Devon

9 3 1
                                    

Przez resztę wczorajszego dnia nikt nie miał zamiaru wychodzić ze swoich pokoi, a co dopiero rozmawiać. Większość czasu przeleżałem, ponieważ po bójce nie miałem siły ani fizycznych, ani psychicznych, żeby się gdziekolwiek ruszyć. Byłem wdzięczny Night, że przynosiła mi coś do picia, a także obiad, kiedy wybiła godzina na jego spożycie. Co prawda nie mówiła nic wtedy, jednak widziałem w jej tęczówkach troskę pomieszaną ze złością, bo jednak nadal była na nas wkurzona za to, co się wydarzyło z samego rana.

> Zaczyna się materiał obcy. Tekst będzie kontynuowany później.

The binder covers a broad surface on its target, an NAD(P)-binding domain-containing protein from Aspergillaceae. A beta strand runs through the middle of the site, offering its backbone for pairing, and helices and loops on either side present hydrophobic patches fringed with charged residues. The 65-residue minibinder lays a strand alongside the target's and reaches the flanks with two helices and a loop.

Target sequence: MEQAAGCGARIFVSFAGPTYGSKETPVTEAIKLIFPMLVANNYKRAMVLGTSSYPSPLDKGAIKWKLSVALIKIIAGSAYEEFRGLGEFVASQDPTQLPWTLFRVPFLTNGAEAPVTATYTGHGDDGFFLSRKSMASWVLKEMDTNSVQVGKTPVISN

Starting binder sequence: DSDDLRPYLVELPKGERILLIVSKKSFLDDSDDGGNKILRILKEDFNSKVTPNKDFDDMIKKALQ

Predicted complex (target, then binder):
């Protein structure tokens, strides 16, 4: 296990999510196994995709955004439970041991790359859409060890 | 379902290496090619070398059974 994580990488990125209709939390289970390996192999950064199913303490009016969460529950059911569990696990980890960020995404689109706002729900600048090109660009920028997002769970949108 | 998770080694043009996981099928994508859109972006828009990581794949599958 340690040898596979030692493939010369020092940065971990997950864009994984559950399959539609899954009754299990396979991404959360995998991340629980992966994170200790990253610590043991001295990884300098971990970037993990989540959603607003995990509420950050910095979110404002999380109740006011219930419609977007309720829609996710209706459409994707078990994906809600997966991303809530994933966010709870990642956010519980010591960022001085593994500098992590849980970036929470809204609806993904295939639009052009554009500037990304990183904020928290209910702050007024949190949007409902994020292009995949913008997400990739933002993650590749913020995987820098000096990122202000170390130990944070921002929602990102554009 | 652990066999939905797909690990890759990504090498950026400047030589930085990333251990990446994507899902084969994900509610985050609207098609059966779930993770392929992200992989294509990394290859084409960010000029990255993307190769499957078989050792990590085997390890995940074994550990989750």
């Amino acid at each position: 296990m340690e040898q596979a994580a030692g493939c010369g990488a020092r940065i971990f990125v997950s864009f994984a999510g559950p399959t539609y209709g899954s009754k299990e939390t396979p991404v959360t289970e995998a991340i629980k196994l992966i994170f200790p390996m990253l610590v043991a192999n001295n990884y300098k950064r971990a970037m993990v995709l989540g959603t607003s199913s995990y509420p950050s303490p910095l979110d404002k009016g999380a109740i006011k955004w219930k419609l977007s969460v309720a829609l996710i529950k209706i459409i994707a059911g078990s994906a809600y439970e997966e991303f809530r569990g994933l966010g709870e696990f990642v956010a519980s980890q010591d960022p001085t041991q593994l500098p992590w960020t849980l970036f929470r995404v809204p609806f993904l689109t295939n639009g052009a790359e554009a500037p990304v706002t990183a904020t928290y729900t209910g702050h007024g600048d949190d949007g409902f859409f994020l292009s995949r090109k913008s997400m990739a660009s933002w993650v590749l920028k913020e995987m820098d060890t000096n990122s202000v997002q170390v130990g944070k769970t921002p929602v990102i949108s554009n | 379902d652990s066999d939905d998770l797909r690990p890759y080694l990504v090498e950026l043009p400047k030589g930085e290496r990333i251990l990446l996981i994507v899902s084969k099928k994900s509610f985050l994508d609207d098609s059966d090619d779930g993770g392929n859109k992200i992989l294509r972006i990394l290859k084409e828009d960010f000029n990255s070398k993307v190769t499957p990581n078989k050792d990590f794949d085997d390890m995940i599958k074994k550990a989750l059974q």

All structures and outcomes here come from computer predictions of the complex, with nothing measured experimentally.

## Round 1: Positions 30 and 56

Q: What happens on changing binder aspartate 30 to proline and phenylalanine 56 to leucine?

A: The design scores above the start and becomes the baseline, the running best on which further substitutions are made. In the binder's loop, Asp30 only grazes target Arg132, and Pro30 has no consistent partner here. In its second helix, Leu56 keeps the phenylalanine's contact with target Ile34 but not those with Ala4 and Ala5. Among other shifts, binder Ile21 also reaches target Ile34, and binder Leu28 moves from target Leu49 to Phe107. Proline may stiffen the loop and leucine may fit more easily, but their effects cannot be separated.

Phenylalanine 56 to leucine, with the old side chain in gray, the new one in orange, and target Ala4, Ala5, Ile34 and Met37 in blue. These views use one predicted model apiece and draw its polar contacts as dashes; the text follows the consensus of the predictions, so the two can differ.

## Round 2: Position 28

I tak jak mówiła, przez całą noc ból spowodowany siniakami i zadrapaniami, nie pozwalał mi spokojnie znaleźć dobrej pozycji, a nawet jeśli ją znajdowałem, to i tak w pojedynczych miejscach ból tak promieniował, że nie pozwalał mi zasnąć.

Dopiero, kiedy na podwórku zaczynało świtać, usnąłem na jakieś dwadzieścia minut. Jednak w trakcie tej drzemki, moje koszmary znowu się pojawiły, tylko z tą różnicą, że ten był jakiś dziwny, niewyraźny oraz za bardzo tajemniczy.

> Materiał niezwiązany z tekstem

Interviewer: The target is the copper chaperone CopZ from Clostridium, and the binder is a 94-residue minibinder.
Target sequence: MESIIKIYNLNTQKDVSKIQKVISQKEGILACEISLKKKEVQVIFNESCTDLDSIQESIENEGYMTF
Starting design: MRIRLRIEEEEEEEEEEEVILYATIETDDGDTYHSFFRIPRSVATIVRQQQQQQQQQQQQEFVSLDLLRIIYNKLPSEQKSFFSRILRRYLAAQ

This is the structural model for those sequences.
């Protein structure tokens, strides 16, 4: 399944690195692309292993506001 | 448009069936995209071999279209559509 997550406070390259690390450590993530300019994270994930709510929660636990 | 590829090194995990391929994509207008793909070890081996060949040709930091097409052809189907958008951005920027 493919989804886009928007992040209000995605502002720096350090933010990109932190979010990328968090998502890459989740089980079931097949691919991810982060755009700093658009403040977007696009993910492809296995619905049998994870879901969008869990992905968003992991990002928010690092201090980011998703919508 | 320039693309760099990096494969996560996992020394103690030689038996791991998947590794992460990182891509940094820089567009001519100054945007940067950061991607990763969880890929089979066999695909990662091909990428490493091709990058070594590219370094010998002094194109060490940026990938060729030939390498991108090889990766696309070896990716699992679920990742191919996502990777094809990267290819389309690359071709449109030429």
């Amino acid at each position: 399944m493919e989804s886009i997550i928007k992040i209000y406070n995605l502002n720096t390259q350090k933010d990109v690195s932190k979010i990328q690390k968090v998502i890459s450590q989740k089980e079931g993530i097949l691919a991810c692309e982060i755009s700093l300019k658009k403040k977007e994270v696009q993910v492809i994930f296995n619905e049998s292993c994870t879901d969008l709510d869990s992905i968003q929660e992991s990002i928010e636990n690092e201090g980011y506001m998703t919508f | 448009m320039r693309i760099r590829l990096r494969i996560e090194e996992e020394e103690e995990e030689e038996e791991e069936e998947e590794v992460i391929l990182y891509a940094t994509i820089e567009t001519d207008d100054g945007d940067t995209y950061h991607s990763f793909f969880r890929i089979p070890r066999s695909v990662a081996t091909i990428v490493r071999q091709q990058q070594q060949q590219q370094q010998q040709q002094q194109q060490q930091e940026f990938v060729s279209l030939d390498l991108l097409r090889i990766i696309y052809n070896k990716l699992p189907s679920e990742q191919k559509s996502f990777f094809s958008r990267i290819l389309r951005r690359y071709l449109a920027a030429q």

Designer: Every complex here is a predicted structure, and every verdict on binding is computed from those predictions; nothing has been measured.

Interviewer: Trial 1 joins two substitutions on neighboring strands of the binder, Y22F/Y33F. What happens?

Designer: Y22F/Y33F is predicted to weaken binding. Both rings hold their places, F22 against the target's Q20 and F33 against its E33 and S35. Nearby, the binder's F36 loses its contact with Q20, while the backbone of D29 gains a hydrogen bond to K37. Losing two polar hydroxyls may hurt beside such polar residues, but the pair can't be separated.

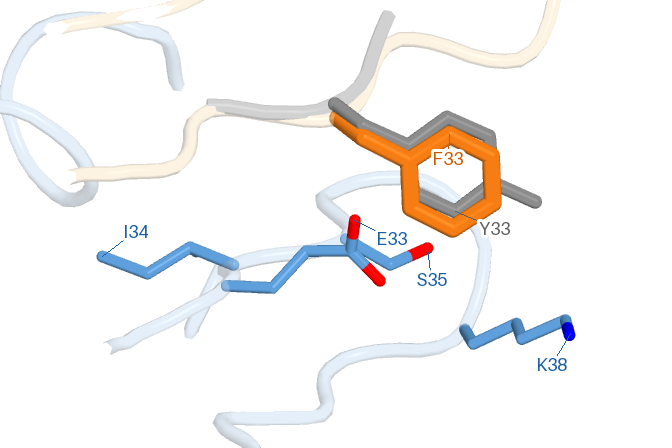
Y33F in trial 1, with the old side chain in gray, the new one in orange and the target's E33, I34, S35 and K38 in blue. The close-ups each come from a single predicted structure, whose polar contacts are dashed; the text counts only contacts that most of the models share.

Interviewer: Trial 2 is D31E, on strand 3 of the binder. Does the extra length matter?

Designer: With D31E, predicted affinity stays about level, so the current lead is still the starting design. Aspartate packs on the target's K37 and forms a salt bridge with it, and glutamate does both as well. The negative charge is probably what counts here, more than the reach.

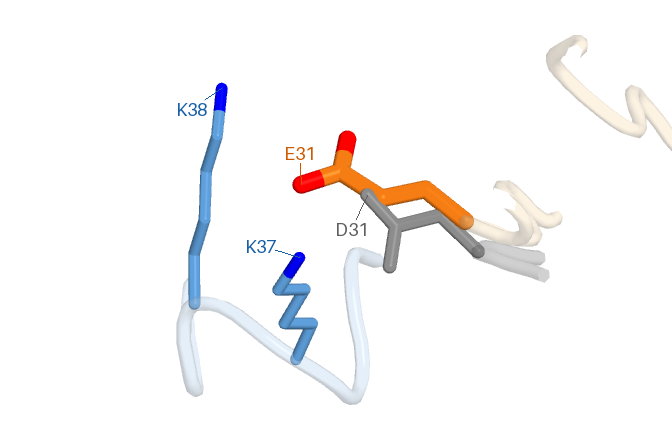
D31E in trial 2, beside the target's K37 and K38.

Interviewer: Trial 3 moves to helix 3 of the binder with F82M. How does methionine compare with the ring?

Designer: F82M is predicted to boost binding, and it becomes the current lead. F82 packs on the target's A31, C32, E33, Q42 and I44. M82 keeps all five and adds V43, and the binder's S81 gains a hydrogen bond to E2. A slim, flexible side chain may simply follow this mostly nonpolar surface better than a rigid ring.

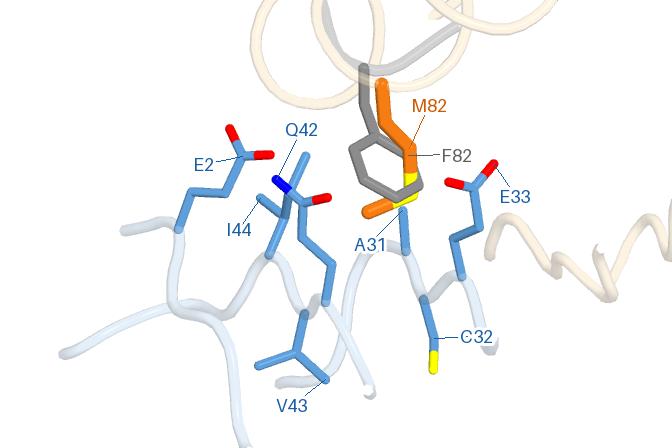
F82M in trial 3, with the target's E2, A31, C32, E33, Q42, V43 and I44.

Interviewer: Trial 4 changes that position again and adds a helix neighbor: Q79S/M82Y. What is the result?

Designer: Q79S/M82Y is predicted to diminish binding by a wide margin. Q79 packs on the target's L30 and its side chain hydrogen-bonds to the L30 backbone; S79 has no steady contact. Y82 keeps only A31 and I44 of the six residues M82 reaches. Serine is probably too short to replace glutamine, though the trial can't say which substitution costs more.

Postacie w nim występujące były całe czarne, bez wyrazu twarzy, jednak słyszałem jak coś mówią lub szepczą, ale nie mogłem usłyszeć co. Szedłem pod prąd tych czarnych postaci, które mnie potrącały, przez co parę razy upadałem, ale wstawałem i dalej szedłem, szedłem w stronę białego światła. I kiedy byłem już blisko, te czarne postacie zaczęły zawracać po to, żeby mnie stamtąd zabrać. Szarpały, ciągnęły, a także zdarzało się, że mnie zaczynały bić. Starałem się wyrwać im, jednak ich było więcej, przez co zacząłem odczuwać zmęczenie i ból, który w realnym świecie, był bólem po walce. Dopiero teraz zacząłem słyszeć słowa, jakie wypowiadają: "Nie powinieneś był się zgłaszać na lider", " Jesteś śmieciem, już twój brat lepiej jest postawiony, a ty? A ty jesteś tylko nic nie wartym ścierwem", "Jesteś niczym", " Śmieć" i wiele, wiele innych.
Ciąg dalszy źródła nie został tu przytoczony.